The latest release includes Smart Analytics, which pairs behavioral analytics with machine learning for a more integrated approach, according to the company.
Smart Analytics includes Smart Rules behavioral analytics algorithms and a transparent approach to machine learning called Smart Learning.
Smart Rules offers a customizable toolset that enables customers to more accurately detect and analyze changes in user behavior, helping to more accurately identify fraudsters without adding friction for good consumers, the company noted.
“As more and more consumers buy goods and access services and content through digital channels, gaining insight across different industries and channels can accelerate and personalize user experience while reducing fraud and operational cost,” Vanita Pandey, vice president of Product marketing at ThreatMetrix, told eWEEK. “However, consumers behave in very diverse ways that are hard to predict and fraudsters use new techniques to mimic legitimate user behavior.”
Pandey noted both consumer behavior and fraud patterns are evolving fast, and translating events into a set of interpretable rules or incorporating increasing amounts of information is critical but can be difficult for the businesses.
“This makes data analysis and modeling hard to scale.

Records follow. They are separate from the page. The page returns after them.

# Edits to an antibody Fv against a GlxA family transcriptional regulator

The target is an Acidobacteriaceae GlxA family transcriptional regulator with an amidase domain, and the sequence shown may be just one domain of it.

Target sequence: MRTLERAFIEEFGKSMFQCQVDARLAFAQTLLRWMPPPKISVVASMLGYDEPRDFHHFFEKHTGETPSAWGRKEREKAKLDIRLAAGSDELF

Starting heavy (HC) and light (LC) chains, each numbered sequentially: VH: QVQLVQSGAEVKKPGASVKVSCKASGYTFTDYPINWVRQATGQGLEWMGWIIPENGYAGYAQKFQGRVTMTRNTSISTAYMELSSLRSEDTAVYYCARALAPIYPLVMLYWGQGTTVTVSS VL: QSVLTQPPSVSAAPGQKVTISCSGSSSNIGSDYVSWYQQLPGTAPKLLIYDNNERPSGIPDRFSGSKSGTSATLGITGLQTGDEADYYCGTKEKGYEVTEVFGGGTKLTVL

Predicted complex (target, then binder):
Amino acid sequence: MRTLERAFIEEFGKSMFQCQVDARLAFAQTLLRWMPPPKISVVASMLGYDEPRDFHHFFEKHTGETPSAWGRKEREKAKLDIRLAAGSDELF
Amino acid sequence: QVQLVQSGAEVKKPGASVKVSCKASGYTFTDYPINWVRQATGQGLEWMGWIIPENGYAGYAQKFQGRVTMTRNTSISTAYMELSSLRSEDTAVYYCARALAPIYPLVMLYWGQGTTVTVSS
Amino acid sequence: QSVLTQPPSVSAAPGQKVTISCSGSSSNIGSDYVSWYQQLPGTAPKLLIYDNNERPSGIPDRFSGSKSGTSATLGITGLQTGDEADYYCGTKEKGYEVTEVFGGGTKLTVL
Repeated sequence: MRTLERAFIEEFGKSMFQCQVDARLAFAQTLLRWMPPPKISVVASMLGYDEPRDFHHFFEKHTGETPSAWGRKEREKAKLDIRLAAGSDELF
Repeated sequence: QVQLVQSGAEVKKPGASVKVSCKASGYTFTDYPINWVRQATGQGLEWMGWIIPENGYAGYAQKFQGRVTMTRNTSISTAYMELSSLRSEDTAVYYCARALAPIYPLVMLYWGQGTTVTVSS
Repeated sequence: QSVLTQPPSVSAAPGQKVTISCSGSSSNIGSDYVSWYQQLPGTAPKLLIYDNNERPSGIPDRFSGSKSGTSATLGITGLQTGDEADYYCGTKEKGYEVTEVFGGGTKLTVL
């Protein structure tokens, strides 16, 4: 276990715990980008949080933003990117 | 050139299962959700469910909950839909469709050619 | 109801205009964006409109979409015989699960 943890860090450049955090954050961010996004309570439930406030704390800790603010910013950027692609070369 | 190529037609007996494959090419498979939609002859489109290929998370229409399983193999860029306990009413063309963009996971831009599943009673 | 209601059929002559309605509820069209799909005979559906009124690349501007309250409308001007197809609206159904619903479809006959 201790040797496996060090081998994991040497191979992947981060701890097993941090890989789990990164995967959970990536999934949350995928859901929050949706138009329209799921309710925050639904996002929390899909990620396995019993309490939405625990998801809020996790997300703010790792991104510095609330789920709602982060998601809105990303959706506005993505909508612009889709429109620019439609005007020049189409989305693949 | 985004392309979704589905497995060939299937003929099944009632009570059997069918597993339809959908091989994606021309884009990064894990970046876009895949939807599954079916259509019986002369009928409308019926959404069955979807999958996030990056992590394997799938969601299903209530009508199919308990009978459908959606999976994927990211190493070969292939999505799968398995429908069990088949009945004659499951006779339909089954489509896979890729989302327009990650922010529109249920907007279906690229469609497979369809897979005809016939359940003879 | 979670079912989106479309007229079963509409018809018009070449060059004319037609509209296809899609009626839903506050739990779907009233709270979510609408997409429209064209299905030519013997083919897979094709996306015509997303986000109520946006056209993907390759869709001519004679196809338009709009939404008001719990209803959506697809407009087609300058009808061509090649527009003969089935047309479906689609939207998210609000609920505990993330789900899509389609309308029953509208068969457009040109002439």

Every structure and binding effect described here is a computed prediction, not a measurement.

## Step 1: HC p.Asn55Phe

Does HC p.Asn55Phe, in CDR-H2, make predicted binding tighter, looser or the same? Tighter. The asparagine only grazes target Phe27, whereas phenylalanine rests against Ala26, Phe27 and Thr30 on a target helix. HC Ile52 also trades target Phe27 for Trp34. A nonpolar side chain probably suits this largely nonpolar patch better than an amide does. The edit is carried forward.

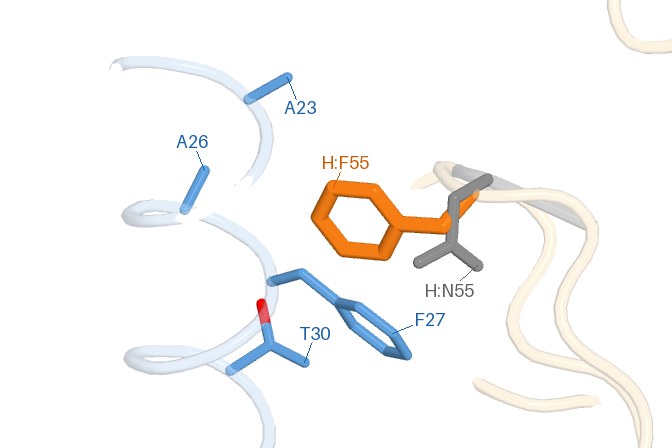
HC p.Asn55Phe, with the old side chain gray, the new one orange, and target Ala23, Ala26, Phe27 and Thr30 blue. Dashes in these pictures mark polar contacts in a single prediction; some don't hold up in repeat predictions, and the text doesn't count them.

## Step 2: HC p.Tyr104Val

As such, organizations need a better way to protect a trusted user while preventing fraud,” she said.
A new software development kit (SDK) for Apple OS X and Microsoft Windows provides a faster way to activate endpoint applications across the business, according to the company.
The SDK profiles devices for specific platform-based applications, providing advanced risk analysis, fraud detection and device recognition.
In addition, a new identity verification feature combines static identity checks with dynamic information from the ThreatMetrix Digital Identity Network to more accurately verify a user’s true identity.
A two-factor authentication feature combines secondary authentication with dynamic information from the ThreatMetrix Digital Identity Network to reduce instances of step-up authentication.
“Decision analytics deliver to businesses the ability to use real-time intelligence across regions, industries and use cases to help correlate seemingly disconnected events and security incidents,” Pandey said. “This can enable organizations to identify anomalies between current and historical behavior and differentiate between trusted and fraudulent users.”
ThreatMetrix’s products allow organizations to differentiate between trusted users and potential threats by analyzing the relationship between devices, digital personas and contextual behavior over time to establish a true digital identity that is continuously evaluated in the context of every interaction, she said.